=== Dataset content ===
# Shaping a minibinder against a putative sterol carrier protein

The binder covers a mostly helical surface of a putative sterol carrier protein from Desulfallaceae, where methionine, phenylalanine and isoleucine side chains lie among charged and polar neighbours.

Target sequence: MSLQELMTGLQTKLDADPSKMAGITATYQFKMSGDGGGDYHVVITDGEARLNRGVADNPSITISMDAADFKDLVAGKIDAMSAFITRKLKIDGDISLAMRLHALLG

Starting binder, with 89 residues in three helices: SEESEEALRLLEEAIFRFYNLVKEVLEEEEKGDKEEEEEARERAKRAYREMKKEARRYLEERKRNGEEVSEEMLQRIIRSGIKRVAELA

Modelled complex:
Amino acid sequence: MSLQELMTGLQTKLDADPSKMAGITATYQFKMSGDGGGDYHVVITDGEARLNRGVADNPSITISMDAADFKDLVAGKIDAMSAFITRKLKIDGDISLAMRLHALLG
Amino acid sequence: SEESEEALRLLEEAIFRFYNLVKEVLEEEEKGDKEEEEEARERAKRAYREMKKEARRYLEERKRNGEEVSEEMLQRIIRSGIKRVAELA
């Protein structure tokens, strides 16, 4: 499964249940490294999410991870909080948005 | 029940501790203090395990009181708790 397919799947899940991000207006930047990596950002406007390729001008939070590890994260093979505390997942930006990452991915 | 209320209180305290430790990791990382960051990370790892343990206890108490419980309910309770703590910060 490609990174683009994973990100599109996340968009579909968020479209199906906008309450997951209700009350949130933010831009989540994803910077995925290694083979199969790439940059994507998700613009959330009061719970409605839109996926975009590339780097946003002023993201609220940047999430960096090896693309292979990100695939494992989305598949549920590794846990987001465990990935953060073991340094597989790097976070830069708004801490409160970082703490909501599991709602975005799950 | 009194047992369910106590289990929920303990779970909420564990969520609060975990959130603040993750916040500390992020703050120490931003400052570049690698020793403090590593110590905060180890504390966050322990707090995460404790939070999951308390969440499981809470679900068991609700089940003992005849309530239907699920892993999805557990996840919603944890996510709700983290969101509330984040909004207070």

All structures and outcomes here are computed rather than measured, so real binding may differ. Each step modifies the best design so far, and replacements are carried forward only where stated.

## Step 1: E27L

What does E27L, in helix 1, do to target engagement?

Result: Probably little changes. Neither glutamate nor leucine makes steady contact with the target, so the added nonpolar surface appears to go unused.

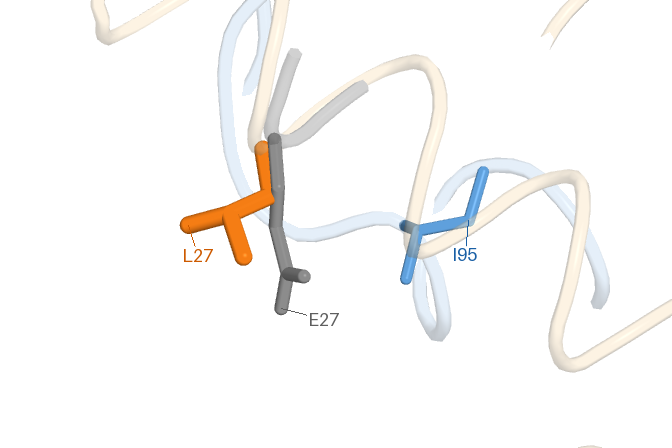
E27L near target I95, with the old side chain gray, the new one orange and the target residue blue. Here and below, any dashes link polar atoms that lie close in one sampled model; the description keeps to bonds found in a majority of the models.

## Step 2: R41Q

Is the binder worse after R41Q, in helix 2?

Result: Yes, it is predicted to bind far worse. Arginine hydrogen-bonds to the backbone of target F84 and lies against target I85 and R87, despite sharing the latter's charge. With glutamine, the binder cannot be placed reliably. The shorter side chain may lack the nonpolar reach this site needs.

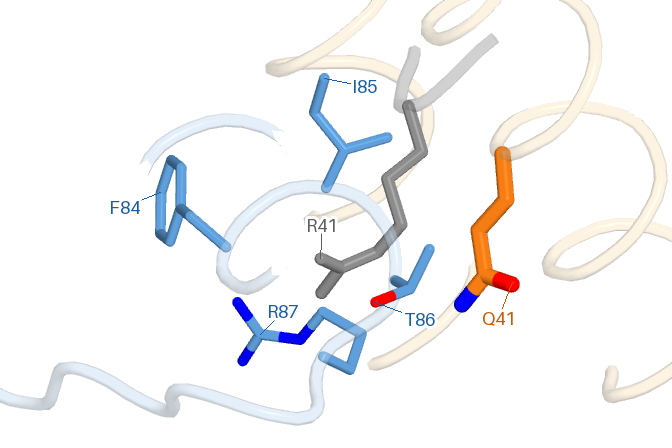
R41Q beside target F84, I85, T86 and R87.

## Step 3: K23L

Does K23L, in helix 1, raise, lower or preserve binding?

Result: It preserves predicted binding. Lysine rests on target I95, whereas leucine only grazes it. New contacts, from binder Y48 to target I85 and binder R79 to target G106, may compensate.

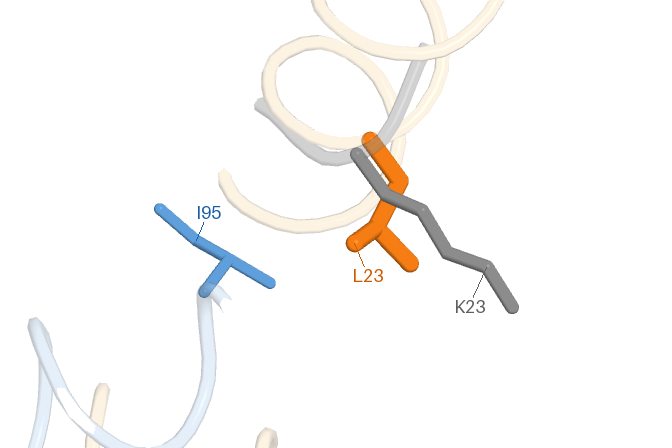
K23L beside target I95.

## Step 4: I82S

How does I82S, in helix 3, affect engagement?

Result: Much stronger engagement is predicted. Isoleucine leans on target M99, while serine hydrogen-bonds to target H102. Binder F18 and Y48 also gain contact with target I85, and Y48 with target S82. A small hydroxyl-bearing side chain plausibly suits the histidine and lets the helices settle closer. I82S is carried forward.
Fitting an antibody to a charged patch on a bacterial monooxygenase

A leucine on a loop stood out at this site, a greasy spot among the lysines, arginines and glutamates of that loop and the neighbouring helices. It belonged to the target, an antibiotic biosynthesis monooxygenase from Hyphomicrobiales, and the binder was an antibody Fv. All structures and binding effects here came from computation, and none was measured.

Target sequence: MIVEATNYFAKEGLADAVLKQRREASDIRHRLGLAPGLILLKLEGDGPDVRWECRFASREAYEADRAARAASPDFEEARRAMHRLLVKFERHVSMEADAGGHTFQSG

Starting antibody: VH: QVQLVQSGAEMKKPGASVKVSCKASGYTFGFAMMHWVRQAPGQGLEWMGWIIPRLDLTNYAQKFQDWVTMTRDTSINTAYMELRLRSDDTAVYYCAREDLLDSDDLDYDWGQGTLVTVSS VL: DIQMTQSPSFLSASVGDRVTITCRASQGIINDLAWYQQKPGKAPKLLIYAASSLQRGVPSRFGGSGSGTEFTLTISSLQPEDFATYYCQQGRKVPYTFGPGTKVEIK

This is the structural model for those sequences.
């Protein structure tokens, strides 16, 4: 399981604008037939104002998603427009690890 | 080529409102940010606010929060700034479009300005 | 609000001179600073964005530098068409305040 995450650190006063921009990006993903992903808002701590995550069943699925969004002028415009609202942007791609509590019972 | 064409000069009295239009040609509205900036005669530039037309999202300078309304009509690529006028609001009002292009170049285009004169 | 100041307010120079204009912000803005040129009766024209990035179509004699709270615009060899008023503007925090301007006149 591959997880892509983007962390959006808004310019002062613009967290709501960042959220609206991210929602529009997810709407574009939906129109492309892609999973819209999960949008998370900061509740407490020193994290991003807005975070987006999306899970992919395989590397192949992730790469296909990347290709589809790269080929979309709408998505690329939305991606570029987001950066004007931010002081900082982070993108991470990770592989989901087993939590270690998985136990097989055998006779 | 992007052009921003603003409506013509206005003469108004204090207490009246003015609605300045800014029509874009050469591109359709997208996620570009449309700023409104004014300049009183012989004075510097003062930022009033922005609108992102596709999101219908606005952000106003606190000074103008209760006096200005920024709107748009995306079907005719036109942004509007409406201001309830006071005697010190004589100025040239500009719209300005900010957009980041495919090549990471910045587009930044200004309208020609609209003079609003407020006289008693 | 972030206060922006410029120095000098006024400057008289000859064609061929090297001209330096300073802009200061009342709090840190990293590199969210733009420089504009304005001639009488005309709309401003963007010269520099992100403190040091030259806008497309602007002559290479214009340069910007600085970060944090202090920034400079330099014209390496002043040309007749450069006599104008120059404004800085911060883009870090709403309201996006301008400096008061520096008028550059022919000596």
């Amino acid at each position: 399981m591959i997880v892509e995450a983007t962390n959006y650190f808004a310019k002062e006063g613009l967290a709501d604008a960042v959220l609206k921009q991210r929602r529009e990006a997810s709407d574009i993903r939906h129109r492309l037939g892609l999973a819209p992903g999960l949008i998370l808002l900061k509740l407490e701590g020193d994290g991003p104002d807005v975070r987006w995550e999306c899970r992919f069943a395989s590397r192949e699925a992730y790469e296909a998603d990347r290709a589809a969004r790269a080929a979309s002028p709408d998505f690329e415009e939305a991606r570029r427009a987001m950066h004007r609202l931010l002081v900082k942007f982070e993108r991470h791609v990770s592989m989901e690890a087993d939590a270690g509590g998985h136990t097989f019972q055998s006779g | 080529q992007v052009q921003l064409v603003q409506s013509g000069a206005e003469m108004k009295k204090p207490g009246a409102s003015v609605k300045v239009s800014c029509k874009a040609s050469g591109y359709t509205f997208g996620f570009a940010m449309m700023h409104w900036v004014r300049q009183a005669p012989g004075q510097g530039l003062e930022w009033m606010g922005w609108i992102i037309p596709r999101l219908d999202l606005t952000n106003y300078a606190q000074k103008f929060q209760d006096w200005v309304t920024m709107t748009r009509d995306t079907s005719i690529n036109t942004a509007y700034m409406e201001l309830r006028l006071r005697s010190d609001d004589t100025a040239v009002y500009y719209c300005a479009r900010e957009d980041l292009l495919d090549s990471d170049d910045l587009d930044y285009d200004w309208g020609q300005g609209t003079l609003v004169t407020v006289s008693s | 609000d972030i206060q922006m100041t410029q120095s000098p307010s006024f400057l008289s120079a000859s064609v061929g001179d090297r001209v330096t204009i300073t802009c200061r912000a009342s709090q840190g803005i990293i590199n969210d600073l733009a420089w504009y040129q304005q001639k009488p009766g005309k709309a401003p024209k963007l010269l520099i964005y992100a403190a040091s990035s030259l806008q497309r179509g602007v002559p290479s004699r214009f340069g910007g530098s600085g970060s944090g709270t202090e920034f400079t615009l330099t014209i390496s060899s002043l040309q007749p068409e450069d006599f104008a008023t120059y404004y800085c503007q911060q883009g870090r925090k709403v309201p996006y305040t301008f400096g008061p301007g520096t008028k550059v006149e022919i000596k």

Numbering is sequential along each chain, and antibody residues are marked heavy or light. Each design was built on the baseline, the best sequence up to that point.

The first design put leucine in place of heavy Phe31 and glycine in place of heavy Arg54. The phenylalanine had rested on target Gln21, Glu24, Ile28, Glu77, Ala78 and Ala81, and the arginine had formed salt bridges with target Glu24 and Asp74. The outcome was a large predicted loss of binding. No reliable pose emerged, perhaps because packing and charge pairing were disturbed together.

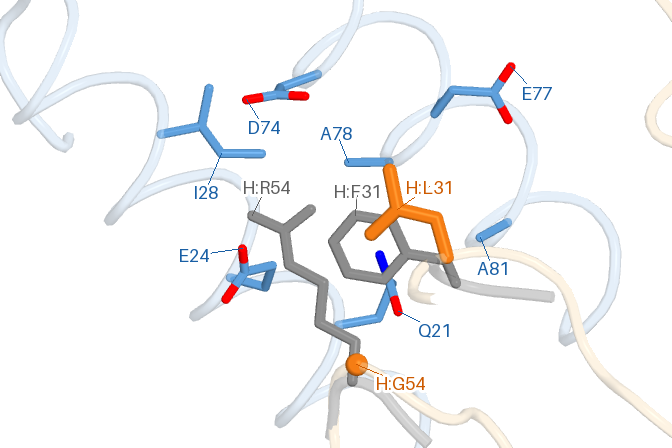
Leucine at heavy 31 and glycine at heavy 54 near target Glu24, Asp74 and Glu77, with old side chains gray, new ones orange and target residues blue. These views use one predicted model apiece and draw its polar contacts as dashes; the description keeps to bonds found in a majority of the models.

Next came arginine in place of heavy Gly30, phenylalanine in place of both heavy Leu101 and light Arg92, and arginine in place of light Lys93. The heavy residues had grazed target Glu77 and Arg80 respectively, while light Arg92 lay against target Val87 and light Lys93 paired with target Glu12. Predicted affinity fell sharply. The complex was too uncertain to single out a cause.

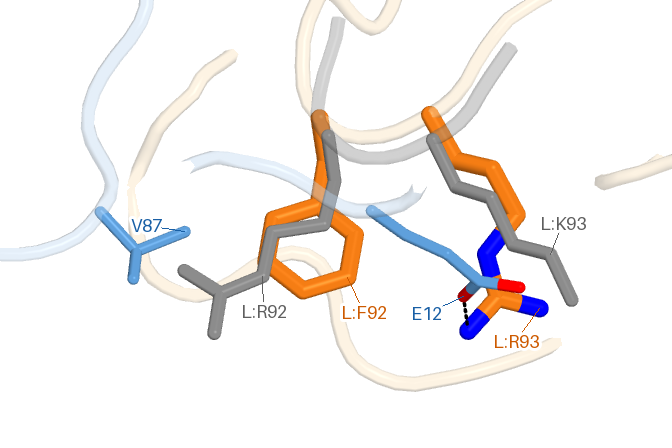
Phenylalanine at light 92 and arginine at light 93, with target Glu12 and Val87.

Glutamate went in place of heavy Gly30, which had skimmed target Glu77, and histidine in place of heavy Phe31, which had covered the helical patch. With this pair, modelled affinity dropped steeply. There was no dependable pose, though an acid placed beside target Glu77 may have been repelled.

=== Instructions to follow ===
For this exercise, copy each line from the listing above that has the word "putative".

=== Problem solution ===
# Shaping a minibinder against a putative sterol carrier protein
The binder covers a mostly helical surface of a putative sterol carrier protein from Desulfallaceae, where methionine, phenylalanine and isoleucine side chains lie among charged and polar neighbours.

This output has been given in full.